* Problem statement *
Each line from the one containing "D to G at position 103, with" onward, through the end of the entries, is to be transcribed exactly; nothing else is to be included.

────

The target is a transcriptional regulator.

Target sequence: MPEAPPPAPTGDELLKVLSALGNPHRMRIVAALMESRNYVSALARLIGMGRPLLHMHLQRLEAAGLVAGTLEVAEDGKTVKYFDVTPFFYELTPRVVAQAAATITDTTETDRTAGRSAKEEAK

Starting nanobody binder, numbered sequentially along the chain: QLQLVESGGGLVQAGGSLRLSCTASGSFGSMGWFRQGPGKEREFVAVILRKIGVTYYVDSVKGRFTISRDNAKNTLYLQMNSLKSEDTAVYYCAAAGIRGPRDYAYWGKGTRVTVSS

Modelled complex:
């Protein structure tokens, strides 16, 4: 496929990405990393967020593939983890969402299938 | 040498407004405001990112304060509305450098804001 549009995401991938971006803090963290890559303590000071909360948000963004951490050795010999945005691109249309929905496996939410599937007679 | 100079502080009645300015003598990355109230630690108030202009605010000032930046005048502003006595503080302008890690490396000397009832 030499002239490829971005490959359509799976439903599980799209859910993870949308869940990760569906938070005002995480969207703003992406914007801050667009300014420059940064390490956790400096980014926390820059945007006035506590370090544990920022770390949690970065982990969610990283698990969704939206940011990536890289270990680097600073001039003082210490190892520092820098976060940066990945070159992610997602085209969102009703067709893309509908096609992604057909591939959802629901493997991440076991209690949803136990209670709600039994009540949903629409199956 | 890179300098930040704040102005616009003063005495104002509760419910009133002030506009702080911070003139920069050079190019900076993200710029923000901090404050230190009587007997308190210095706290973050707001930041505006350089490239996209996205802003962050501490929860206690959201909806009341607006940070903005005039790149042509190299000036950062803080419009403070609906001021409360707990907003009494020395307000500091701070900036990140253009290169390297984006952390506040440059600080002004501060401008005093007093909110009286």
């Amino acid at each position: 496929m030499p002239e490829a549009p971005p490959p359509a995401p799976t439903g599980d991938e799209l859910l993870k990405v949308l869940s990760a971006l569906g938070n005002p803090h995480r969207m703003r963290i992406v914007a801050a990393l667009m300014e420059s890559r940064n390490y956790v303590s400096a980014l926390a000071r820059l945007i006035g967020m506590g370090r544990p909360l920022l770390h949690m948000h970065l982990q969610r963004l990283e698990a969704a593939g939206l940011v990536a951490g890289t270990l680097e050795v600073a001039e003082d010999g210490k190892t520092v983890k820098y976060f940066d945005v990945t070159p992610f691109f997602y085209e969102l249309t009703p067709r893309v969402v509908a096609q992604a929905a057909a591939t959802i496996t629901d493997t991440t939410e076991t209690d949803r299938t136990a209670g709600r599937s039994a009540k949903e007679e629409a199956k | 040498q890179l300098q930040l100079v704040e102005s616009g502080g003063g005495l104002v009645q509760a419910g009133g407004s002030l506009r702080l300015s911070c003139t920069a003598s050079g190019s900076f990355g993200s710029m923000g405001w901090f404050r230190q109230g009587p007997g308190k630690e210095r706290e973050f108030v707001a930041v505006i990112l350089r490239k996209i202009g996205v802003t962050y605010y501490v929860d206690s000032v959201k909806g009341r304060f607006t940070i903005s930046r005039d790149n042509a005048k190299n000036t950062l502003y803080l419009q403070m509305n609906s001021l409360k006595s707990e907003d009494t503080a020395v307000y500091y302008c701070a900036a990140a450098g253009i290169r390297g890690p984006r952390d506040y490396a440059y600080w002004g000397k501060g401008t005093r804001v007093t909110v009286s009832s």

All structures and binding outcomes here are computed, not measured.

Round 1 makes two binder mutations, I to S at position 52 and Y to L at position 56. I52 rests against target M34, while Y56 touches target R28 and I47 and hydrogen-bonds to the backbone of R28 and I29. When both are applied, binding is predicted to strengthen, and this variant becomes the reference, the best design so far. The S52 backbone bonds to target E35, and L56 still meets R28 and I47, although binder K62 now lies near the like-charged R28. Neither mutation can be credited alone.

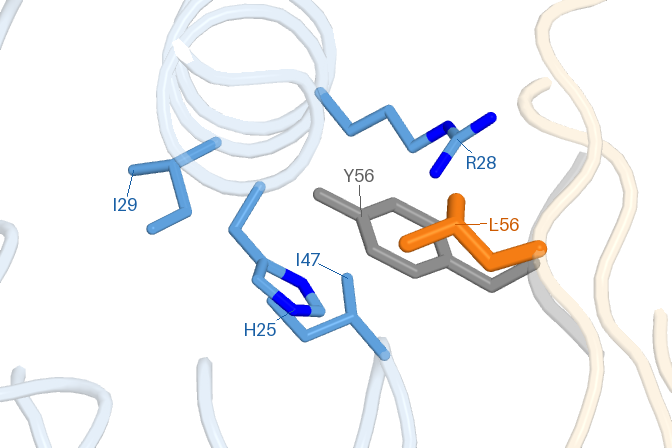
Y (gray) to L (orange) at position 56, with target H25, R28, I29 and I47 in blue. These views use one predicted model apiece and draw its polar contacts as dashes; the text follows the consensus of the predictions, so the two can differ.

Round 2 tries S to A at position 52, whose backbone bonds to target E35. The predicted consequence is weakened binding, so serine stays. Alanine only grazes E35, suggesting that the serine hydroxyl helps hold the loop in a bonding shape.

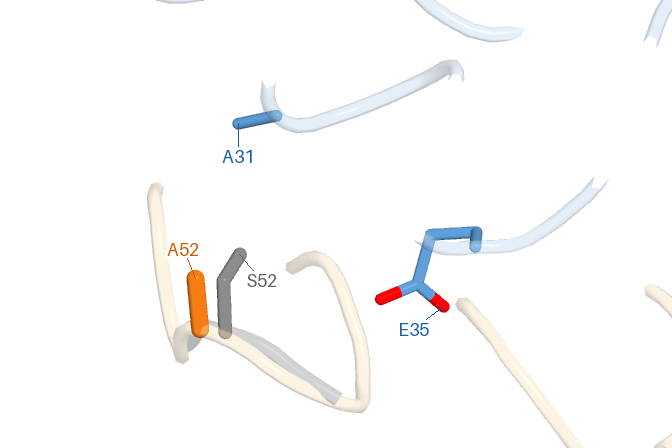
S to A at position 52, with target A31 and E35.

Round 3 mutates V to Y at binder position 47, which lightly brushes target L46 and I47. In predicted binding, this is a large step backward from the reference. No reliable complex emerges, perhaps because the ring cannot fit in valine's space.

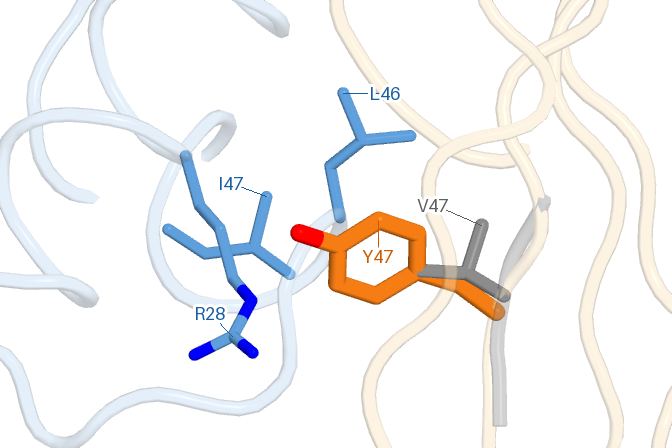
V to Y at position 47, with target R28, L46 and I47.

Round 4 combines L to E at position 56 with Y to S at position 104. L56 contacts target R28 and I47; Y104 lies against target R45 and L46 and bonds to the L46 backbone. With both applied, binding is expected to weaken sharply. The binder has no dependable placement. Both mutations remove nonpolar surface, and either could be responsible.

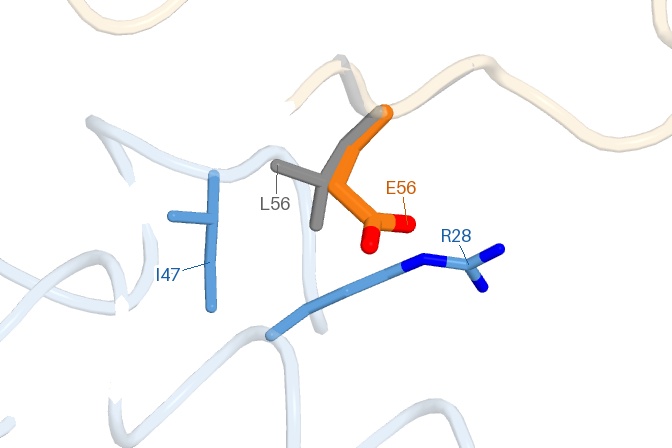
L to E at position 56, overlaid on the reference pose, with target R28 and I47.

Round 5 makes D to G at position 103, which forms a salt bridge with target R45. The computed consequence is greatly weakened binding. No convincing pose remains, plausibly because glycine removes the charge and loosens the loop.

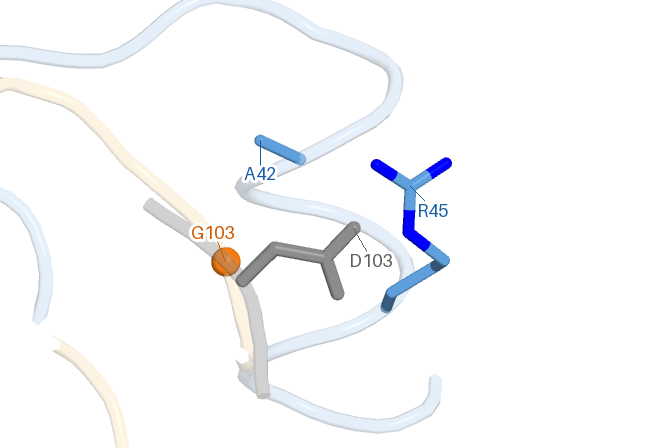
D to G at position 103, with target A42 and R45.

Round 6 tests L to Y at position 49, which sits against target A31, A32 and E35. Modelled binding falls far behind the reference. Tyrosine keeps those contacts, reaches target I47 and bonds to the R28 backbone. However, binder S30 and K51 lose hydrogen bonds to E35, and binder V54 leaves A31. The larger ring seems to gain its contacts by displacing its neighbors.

────

* Written response *
D to G at position 103, with target A42 and R45.

Round 6 tests L to Y at position 49, which sits against target A31, A32 and E35. Modelled binding falls far behind the reference. Tyrosine keeps those contacts, reaches target I47 and bonds to the R28 backbone. However, binder S30 and K51 lose hydrogen bonds to E35, and binder V54 leaves A31. The larger ring seems to gain its contacts by displacing its neighbors.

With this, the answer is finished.